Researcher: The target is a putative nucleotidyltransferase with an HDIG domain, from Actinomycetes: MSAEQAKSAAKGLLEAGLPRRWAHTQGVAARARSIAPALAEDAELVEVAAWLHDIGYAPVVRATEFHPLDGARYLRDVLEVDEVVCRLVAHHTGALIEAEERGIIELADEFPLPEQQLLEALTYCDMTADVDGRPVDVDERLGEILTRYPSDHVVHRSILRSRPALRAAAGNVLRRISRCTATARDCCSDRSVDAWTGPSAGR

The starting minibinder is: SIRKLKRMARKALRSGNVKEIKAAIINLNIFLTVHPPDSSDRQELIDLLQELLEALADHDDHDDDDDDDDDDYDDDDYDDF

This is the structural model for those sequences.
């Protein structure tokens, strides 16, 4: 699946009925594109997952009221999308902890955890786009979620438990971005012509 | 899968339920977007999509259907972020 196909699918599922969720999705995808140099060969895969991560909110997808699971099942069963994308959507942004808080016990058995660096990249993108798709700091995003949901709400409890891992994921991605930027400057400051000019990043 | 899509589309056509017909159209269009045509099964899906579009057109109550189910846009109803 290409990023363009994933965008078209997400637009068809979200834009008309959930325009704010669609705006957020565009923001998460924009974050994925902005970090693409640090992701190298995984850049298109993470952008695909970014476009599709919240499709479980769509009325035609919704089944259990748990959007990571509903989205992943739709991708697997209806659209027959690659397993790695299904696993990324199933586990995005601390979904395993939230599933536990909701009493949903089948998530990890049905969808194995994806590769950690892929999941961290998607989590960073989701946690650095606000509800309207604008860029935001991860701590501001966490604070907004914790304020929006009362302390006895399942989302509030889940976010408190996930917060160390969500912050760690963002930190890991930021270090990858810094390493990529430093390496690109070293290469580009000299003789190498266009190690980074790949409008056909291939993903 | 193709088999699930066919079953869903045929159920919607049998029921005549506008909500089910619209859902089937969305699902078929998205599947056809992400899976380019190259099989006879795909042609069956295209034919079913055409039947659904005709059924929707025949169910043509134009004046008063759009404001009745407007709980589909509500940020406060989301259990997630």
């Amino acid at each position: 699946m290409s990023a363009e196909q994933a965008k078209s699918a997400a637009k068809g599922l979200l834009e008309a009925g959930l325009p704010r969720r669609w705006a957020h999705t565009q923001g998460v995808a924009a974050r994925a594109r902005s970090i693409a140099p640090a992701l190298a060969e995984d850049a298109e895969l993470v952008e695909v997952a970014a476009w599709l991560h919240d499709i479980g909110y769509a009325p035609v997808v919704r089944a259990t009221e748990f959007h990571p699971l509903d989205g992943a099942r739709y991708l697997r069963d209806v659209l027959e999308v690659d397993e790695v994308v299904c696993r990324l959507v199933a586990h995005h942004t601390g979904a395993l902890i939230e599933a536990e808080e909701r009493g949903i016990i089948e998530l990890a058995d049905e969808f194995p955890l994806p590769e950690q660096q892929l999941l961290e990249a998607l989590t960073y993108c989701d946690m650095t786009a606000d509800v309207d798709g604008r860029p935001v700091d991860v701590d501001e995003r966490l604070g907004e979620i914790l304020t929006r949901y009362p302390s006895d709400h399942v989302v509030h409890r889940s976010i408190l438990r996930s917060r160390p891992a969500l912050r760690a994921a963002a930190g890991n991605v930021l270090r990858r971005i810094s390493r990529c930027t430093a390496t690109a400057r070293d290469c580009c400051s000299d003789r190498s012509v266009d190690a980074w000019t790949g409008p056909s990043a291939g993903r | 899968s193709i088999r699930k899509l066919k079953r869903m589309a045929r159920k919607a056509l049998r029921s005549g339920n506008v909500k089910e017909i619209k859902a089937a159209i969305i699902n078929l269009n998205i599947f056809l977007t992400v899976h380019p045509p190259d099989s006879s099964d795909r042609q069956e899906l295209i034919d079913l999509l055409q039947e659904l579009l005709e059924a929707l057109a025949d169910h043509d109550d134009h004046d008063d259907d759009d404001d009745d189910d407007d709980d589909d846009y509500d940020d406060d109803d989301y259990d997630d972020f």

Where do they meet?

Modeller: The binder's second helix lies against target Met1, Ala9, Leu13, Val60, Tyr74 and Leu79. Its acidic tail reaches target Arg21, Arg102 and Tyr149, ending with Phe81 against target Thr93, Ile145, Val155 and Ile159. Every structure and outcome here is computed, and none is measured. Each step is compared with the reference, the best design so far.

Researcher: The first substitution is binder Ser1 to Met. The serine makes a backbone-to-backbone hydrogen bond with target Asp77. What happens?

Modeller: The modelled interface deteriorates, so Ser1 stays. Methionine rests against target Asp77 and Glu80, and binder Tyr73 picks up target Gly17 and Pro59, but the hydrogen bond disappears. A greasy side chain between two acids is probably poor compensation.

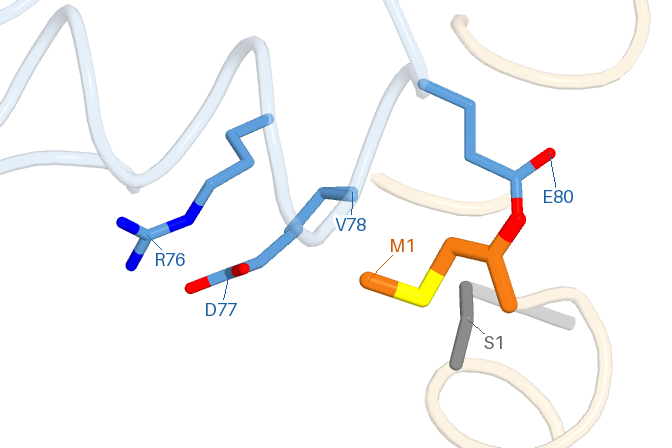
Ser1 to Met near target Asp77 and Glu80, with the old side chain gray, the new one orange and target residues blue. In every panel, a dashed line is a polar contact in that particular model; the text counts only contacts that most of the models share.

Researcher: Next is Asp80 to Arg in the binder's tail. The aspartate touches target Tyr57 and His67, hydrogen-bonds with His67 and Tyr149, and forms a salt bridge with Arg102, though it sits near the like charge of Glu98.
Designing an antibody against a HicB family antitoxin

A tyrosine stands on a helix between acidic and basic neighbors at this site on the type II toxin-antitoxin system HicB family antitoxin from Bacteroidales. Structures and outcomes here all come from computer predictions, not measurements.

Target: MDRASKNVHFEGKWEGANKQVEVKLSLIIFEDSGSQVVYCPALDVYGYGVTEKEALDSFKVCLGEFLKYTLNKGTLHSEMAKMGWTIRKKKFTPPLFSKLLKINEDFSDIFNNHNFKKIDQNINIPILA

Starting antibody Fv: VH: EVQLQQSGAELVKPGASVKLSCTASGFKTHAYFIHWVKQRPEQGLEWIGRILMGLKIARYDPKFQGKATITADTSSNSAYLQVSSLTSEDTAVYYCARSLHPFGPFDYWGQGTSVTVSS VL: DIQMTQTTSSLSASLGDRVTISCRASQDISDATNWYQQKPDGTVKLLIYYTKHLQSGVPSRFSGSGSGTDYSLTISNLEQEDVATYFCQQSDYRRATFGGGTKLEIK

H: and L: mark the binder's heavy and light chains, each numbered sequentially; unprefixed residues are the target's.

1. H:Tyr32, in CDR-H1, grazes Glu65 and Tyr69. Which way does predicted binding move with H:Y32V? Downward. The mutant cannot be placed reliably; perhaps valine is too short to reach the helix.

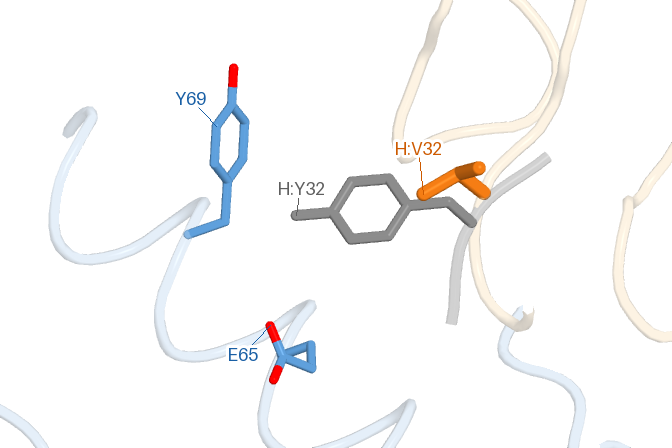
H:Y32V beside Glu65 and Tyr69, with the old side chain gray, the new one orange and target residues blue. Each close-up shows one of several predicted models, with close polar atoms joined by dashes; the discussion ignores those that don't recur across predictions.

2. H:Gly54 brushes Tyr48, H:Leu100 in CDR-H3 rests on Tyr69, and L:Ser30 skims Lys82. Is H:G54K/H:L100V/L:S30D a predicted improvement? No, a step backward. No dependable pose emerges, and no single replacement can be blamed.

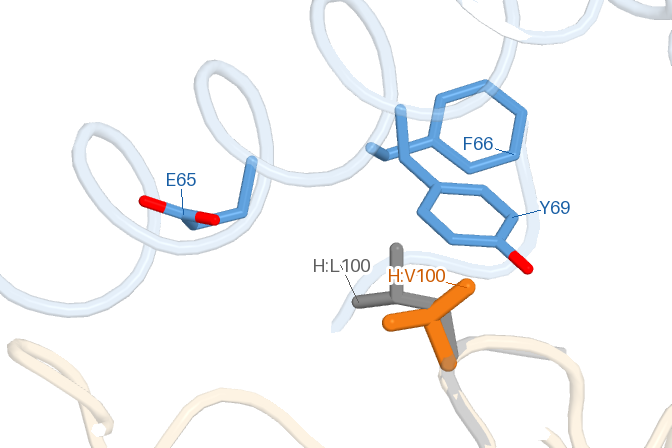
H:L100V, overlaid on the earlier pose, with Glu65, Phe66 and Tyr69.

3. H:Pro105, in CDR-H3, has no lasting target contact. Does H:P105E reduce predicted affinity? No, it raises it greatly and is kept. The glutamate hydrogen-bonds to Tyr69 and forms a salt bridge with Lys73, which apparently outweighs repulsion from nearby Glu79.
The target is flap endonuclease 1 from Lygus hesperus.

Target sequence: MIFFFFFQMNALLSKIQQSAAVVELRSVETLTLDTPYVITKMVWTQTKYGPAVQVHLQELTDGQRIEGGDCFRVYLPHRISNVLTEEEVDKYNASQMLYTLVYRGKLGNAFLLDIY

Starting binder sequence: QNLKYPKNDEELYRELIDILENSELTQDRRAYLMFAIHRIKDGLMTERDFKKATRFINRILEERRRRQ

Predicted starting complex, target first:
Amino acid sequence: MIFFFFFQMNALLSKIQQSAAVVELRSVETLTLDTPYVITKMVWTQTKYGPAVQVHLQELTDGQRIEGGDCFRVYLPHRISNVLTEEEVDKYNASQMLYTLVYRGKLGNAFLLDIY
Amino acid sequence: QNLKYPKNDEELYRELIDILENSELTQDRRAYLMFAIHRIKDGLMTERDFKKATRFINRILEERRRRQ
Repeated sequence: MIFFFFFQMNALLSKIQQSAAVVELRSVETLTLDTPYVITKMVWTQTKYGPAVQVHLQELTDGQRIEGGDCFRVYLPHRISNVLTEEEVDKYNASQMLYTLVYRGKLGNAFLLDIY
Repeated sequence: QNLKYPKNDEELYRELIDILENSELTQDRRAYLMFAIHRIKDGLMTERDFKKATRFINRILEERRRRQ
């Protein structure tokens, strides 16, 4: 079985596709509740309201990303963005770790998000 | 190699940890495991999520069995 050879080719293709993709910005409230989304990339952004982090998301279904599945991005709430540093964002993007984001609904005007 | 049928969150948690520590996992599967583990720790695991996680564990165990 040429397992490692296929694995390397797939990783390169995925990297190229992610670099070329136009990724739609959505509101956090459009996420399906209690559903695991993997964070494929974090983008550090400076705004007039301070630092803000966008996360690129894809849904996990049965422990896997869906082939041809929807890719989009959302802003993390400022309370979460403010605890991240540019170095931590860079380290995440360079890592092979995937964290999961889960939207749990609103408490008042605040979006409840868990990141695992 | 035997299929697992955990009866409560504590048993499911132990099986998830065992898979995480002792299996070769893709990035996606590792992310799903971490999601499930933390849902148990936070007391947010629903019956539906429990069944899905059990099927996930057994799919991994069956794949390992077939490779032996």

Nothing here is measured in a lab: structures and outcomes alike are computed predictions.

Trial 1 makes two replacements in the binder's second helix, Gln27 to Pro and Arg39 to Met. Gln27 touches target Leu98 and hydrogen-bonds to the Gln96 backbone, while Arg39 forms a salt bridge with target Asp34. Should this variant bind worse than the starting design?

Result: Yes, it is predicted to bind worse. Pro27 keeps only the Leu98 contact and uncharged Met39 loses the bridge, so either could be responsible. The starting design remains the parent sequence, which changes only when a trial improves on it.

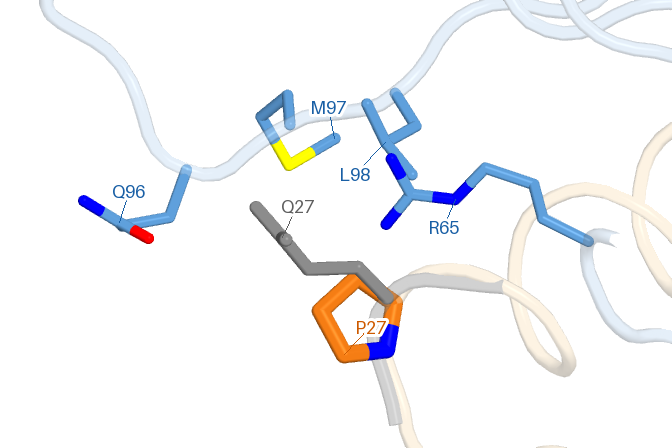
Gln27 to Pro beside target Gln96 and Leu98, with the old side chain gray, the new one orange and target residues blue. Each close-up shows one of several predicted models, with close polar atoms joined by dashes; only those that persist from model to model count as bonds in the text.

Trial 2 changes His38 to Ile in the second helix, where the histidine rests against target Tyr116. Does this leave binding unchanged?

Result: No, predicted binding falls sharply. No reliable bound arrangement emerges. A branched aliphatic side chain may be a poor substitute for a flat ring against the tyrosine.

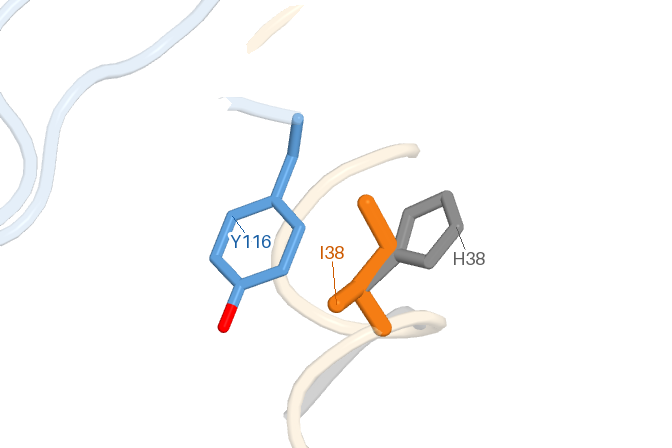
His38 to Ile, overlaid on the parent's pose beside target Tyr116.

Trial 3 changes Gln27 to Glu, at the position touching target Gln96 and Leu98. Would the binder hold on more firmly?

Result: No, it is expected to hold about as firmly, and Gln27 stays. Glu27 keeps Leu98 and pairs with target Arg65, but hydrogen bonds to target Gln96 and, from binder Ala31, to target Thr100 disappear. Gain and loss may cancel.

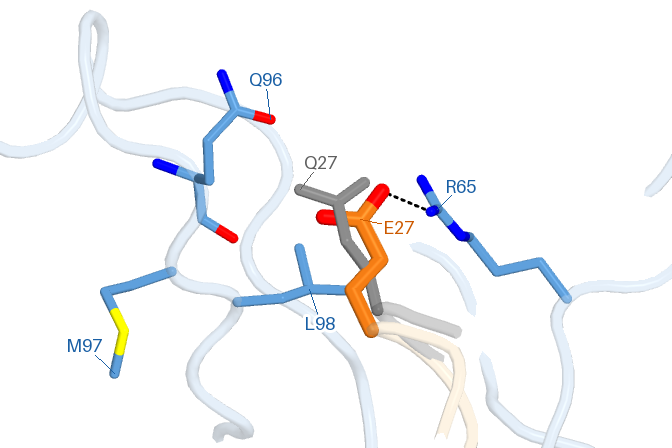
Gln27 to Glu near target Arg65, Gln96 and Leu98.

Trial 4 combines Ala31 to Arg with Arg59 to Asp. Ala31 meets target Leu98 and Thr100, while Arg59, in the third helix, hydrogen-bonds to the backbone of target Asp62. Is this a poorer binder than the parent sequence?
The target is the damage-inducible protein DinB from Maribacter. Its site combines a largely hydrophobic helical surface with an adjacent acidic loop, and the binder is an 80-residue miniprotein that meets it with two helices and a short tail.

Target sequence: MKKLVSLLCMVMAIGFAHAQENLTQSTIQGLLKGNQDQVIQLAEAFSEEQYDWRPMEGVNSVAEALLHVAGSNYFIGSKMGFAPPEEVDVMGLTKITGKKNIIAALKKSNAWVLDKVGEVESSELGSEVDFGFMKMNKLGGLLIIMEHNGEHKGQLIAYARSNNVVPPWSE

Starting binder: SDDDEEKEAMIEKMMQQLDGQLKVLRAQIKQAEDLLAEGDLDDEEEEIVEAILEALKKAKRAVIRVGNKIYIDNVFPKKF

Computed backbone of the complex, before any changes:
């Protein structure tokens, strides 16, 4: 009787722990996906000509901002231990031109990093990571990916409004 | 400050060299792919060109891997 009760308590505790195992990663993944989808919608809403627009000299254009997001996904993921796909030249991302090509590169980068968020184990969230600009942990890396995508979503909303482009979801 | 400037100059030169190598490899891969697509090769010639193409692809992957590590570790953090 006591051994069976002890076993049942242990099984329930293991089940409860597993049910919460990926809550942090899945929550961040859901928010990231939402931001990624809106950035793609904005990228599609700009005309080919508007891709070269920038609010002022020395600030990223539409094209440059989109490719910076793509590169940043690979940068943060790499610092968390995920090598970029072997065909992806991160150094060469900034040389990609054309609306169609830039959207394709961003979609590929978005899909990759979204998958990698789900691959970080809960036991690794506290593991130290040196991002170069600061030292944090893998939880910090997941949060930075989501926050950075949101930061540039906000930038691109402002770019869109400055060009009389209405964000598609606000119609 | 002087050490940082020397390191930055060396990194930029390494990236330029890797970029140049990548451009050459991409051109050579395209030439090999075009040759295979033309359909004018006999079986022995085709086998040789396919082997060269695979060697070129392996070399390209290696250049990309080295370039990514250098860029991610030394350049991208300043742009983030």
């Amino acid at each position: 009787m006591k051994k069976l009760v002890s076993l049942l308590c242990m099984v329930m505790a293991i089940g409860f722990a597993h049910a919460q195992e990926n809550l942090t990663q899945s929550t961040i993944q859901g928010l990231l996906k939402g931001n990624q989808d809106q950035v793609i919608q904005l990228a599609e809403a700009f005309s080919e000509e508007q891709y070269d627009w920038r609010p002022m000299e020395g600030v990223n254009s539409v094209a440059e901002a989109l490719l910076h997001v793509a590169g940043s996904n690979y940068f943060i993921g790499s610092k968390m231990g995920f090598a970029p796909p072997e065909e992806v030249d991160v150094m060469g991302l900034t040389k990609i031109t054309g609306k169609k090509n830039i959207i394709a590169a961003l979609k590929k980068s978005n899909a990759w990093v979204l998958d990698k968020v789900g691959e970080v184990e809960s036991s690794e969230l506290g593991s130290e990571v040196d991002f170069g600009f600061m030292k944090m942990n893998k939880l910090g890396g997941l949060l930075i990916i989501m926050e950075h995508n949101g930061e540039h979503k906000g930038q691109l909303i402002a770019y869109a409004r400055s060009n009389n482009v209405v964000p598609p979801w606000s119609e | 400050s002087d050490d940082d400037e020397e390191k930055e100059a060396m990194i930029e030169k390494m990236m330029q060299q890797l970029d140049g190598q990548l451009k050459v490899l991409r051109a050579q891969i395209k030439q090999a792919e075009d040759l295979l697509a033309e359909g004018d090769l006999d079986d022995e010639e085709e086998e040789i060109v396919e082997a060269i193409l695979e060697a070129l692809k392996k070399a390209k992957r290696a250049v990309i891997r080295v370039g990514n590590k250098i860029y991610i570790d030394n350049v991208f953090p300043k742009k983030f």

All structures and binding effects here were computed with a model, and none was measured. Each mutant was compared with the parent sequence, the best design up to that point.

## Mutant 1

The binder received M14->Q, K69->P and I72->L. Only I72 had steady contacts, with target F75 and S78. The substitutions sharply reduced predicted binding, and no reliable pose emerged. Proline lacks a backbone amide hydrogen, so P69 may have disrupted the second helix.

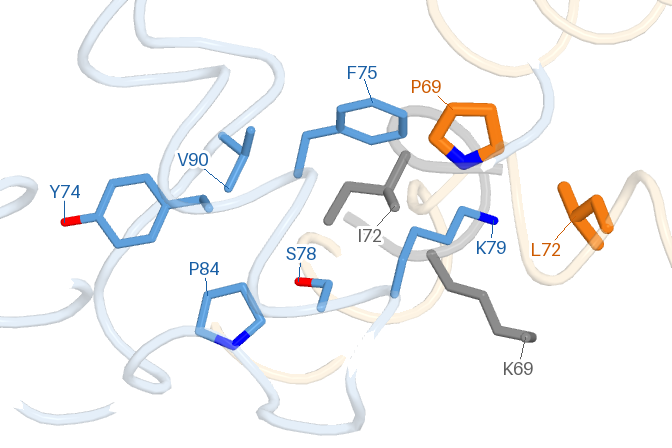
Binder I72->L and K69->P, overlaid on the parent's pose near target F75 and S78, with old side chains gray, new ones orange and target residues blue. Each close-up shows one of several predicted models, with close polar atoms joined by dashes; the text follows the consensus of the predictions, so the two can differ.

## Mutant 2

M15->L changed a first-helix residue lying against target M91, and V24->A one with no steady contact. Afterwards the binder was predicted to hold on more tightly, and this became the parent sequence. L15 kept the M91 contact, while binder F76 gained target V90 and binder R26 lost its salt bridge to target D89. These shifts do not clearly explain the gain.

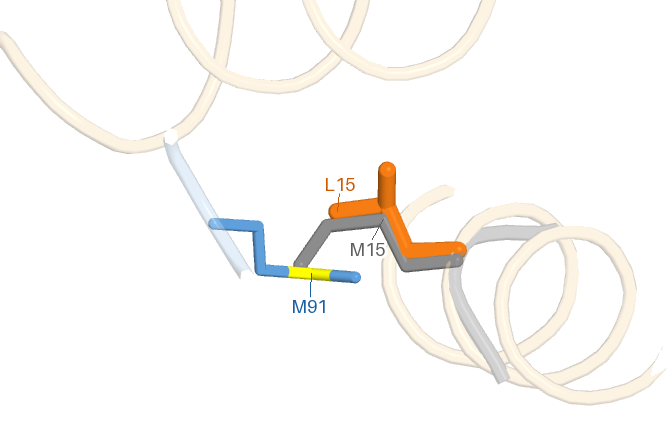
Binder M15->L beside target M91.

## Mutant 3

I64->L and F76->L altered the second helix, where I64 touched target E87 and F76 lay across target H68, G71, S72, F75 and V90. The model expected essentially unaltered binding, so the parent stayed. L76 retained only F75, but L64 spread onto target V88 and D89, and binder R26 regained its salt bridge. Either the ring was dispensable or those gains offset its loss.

****************

■ **TASK DETAILS**
Write out, word for word, the stretch of entries that begins at the line with "Designing an antibody" and ends at the line with "H:Y32V beside Glu65". Pictures do not belong in it.

■ **WORKED SOLUTION**
Designing an antibody against a HicB family antitoxin

A tyrosine stands on a helix between acidic and basic neighbors at this site on the type II toxin-antitoxin system HicB family antitoxin from Bacteroidales. Structures and outcomes here all come from computer predictions, not measurements.

Target: MDRASKNVHFEGKWEGANKQVEVKLSLIIFEDSGSQVVYCPALDVYGYGVTEKEALDSFKVCLGEFLKYTLNKGTLHSEMAKMGWTIRKKKFTPPLFSKLLKINEDFSDIFNNHNFKKIDQNINIPILA

Starting antibody Fv: VH: EVQLQQSGAELVKPGASVKLSCTASGFKTHAYFIHWVKQRPEQGLEWIGRILMGLKIARYDPKFQGKATITADTSSNSAYLQVSSLTSEDTAVYYCARSLHPFGPFDYWGQGTSVTVSS VL: DIQMTQTTSSLSASLGDRVTISCRASQDISDATNWYQQKPDGTVKLLIYYTKHLQSGVPSRFSGSGSGTDYSLTISNLEQEDVATYFCQQSDYRRATFGGGTKLEIK

H: and L: mark the binder's heavy and light chains, each numbered sequentially; unprefixed residues are the target's.

1. H:Tyr32, in CDR-H1, grazes Glu65 and Tyr69. Which way does predicted binding move with H:Y32V? Downward. The mutant cannot be placed reliably; perhaps valine is too short to reach the helix.

H:Y32V beside Glu65 and Tyr69, with the old side chain gray, the new one orange and target residues blue. Each close-up shows one of several predicted models, with close polar atoms joined by dashes; the discussion ignores those that don't recur across predictions.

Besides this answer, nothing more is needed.